* YOUR OBJECTIVE *
Collect all lines from the records below that include the word "grazed".
─── DATA TO EXAMINE
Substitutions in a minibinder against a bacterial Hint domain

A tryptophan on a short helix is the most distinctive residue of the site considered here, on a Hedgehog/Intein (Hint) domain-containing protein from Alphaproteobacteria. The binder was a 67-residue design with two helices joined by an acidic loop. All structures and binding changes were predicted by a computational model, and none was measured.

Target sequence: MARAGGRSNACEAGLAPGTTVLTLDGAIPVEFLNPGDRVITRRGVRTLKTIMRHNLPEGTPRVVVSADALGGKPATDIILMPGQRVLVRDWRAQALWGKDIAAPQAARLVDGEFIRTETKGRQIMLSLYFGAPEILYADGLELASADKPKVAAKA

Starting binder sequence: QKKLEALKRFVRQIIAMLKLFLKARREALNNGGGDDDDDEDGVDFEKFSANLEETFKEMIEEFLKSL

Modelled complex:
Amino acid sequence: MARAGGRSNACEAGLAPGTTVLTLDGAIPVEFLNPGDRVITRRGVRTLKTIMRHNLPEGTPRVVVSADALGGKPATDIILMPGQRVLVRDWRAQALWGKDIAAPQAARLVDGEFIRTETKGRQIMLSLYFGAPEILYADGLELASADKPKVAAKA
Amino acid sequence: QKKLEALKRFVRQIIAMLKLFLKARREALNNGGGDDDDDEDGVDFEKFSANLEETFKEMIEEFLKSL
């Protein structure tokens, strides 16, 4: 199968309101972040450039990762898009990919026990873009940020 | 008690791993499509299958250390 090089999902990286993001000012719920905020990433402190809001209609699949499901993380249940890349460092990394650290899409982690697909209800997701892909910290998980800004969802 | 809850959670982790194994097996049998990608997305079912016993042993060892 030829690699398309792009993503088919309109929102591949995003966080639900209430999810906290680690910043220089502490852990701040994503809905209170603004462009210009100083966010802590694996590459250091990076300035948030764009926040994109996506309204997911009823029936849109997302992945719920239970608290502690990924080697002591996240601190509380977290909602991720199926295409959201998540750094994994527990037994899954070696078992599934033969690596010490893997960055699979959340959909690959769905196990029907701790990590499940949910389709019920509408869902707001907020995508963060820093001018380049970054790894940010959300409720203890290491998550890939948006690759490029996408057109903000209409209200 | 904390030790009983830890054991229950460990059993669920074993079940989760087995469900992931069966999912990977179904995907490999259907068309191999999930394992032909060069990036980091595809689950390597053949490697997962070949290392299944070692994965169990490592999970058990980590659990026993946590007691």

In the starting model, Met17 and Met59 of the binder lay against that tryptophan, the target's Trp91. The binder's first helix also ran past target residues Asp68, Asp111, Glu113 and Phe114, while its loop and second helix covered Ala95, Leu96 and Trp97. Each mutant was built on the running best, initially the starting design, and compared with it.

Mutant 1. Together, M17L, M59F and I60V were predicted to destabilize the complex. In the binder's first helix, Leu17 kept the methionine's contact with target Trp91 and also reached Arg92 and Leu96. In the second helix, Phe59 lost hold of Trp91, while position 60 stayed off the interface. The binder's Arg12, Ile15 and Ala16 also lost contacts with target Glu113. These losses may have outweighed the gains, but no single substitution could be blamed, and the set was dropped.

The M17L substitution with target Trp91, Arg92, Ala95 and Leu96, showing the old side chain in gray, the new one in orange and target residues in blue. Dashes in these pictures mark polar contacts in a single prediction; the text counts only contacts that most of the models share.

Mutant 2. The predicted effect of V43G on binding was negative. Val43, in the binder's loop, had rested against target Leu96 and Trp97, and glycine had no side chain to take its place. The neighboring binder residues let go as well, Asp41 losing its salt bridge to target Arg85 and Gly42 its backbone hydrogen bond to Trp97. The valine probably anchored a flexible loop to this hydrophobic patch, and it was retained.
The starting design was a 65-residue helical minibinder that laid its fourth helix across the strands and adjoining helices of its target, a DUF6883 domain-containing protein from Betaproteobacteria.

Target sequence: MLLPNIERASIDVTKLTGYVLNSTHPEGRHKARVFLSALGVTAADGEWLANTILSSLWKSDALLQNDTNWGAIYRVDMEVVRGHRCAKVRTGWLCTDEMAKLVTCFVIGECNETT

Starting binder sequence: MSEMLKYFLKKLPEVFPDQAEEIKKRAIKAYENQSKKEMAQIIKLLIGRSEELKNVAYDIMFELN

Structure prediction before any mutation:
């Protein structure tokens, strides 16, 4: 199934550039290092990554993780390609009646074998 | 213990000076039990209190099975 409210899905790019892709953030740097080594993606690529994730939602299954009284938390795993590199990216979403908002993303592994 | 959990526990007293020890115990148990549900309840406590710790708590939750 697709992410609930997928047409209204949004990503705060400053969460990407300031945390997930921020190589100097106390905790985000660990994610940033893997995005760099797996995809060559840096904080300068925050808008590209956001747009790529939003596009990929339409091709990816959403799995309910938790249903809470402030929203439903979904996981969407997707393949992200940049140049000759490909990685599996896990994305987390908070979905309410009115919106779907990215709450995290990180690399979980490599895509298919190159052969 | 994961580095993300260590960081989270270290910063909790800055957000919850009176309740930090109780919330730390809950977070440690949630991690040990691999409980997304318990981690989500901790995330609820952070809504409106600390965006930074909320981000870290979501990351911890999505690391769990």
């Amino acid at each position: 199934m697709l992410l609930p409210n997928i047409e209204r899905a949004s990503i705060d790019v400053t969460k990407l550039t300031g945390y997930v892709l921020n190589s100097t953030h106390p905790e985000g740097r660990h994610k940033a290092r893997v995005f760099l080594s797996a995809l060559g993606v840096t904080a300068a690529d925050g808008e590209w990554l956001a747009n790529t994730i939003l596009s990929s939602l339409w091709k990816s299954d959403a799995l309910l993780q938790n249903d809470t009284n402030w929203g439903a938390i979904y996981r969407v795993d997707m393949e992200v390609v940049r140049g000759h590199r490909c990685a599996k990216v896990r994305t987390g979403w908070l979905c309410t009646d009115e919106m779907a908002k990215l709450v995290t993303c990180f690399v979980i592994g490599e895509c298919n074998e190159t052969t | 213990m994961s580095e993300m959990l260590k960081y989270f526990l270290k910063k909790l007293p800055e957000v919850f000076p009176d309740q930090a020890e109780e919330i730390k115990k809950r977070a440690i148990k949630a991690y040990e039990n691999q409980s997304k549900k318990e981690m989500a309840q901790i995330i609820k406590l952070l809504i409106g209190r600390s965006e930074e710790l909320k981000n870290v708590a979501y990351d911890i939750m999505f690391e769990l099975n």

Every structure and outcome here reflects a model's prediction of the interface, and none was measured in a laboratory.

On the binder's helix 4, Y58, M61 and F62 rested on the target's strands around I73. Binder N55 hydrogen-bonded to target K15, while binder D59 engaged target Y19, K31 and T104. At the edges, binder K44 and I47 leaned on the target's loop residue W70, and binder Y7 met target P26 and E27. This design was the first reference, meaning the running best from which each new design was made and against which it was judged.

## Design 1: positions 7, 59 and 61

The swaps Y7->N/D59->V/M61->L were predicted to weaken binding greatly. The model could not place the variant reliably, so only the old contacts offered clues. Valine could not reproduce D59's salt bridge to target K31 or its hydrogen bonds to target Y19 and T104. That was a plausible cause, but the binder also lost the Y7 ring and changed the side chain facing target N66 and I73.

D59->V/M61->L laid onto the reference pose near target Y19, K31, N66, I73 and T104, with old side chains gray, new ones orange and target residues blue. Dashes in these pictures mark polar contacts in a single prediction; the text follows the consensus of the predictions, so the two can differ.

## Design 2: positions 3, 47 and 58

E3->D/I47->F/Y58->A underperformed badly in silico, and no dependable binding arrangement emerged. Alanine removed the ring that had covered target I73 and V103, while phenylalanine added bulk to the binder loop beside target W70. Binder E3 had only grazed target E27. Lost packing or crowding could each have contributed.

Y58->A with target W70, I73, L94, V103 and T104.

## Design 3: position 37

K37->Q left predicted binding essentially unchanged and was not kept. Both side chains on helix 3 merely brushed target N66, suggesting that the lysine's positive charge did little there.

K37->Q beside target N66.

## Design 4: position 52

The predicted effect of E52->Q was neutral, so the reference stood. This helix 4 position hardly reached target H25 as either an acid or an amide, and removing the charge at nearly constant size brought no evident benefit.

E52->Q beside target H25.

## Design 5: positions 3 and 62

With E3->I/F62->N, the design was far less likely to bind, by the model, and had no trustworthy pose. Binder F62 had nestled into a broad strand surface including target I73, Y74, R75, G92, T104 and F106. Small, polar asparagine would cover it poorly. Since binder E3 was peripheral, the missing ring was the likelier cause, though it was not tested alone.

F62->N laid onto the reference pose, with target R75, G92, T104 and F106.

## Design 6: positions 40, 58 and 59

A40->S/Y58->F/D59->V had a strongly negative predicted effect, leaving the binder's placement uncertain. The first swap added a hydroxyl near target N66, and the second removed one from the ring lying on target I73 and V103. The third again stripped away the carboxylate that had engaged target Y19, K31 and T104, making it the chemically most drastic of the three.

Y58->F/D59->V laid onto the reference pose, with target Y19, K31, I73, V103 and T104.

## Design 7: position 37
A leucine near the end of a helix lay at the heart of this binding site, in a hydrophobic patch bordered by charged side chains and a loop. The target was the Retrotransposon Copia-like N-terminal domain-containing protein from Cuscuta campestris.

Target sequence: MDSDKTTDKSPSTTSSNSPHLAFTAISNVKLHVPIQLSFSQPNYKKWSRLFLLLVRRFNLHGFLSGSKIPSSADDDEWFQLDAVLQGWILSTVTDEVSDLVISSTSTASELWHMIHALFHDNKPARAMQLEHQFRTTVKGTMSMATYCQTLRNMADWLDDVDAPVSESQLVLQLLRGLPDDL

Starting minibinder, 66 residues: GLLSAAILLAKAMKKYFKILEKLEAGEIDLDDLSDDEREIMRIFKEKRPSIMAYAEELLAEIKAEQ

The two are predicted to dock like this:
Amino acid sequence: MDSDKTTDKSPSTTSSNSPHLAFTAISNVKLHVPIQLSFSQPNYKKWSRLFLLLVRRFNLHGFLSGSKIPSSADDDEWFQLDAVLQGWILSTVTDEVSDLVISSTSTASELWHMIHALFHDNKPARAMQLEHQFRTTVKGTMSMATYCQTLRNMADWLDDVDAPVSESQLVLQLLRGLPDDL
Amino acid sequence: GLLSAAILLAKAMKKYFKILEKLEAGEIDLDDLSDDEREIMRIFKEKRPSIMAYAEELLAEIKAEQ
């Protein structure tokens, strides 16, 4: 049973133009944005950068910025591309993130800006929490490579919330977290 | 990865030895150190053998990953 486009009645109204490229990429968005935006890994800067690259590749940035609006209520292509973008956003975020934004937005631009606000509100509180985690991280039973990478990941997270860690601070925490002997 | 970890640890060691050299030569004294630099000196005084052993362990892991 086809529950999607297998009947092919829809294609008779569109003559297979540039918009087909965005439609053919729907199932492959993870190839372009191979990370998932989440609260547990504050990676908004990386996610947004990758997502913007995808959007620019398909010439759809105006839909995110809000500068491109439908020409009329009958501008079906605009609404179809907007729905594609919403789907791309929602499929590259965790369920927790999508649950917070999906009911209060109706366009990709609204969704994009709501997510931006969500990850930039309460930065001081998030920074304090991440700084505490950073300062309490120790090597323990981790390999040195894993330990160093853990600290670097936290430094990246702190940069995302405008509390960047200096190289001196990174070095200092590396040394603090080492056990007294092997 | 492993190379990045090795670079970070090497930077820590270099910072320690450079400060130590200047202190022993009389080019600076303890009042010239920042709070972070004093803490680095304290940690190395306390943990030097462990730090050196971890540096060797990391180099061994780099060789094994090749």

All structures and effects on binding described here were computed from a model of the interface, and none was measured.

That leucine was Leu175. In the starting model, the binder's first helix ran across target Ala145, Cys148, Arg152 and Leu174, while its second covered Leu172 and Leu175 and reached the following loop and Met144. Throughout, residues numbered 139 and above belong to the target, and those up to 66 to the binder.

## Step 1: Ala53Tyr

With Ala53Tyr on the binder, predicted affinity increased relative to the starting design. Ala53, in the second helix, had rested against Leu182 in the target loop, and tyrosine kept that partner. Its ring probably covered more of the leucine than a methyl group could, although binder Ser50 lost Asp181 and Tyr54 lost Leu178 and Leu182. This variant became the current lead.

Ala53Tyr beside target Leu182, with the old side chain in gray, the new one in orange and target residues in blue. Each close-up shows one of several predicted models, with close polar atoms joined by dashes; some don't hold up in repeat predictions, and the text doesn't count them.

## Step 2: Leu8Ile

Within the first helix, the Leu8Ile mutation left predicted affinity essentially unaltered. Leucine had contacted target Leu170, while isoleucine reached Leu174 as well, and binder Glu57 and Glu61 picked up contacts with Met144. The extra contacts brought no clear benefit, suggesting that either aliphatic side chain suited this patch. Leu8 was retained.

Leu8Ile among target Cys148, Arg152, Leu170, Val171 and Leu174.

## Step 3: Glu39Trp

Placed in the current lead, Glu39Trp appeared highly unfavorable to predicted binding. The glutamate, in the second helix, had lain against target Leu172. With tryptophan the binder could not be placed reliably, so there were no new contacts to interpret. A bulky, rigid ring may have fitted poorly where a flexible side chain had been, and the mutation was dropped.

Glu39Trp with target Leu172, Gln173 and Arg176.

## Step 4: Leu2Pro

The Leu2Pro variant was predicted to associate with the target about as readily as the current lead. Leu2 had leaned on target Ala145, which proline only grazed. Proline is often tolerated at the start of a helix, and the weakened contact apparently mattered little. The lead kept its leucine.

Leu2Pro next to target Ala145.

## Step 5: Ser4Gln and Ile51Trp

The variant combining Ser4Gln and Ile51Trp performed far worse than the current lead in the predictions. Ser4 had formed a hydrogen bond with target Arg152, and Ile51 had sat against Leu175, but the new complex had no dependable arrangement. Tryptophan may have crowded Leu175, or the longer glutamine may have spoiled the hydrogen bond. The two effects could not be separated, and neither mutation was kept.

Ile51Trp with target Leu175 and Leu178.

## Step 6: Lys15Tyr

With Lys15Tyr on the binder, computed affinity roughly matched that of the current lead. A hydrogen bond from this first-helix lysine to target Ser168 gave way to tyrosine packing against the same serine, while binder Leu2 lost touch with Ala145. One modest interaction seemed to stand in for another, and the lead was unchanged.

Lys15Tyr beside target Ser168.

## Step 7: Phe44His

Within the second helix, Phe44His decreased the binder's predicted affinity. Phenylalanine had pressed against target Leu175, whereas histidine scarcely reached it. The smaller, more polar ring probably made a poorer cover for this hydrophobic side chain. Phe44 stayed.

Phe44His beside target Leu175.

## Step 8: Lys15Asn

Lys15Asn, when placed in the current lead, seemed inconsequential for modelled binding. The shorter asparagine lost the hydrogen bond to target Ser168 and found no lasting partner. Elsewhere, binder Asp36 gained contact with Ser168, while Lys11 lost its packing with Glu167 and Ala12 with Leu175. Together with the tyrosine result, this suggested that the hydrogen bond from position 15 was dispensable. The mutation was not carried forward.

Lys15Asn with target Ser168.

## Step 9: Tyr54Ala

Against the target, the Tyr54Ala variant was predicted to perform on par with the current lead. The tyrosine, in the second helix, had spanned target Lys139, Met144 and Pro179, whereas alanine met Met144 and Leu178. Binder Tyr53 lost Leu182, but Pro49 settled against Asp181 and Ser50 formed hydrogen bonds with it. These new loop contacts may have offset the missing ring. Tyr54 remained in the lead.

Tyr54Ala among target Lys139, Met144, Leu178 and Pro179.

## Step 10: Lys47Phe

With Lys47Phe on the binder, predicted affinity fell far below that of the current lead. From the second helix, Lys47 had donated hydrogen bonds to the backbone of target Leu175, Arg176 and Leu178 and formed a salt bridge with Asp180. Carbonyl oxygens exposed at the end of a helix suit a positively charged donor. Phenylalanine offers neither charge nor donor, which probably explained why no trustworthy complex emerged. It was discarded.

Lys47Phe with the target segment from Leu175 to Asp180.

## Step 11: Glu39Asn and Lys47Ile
──────
* RESPONSE TO THE EXERCISE *
E3->D/I47->F/Y58->A underperformed badly in silico, and no dependable binding arrangement emerged. Alanine removed the ring that had covered target I73 and V103, while phenylalanine added bulk to the binder loop beside target W70. Binder E3 had only grazed target E27. Lost packing or crowding could each have contributed.
The Leu2Pro variant was predicted to associate with the target about as readily as the current lead. Leu2 had leaned on target Ala145, which proline only grazed. Proline is often tolerated at the start of a helix, and the weakened contact apparently mattered little. The lead kept its leucine.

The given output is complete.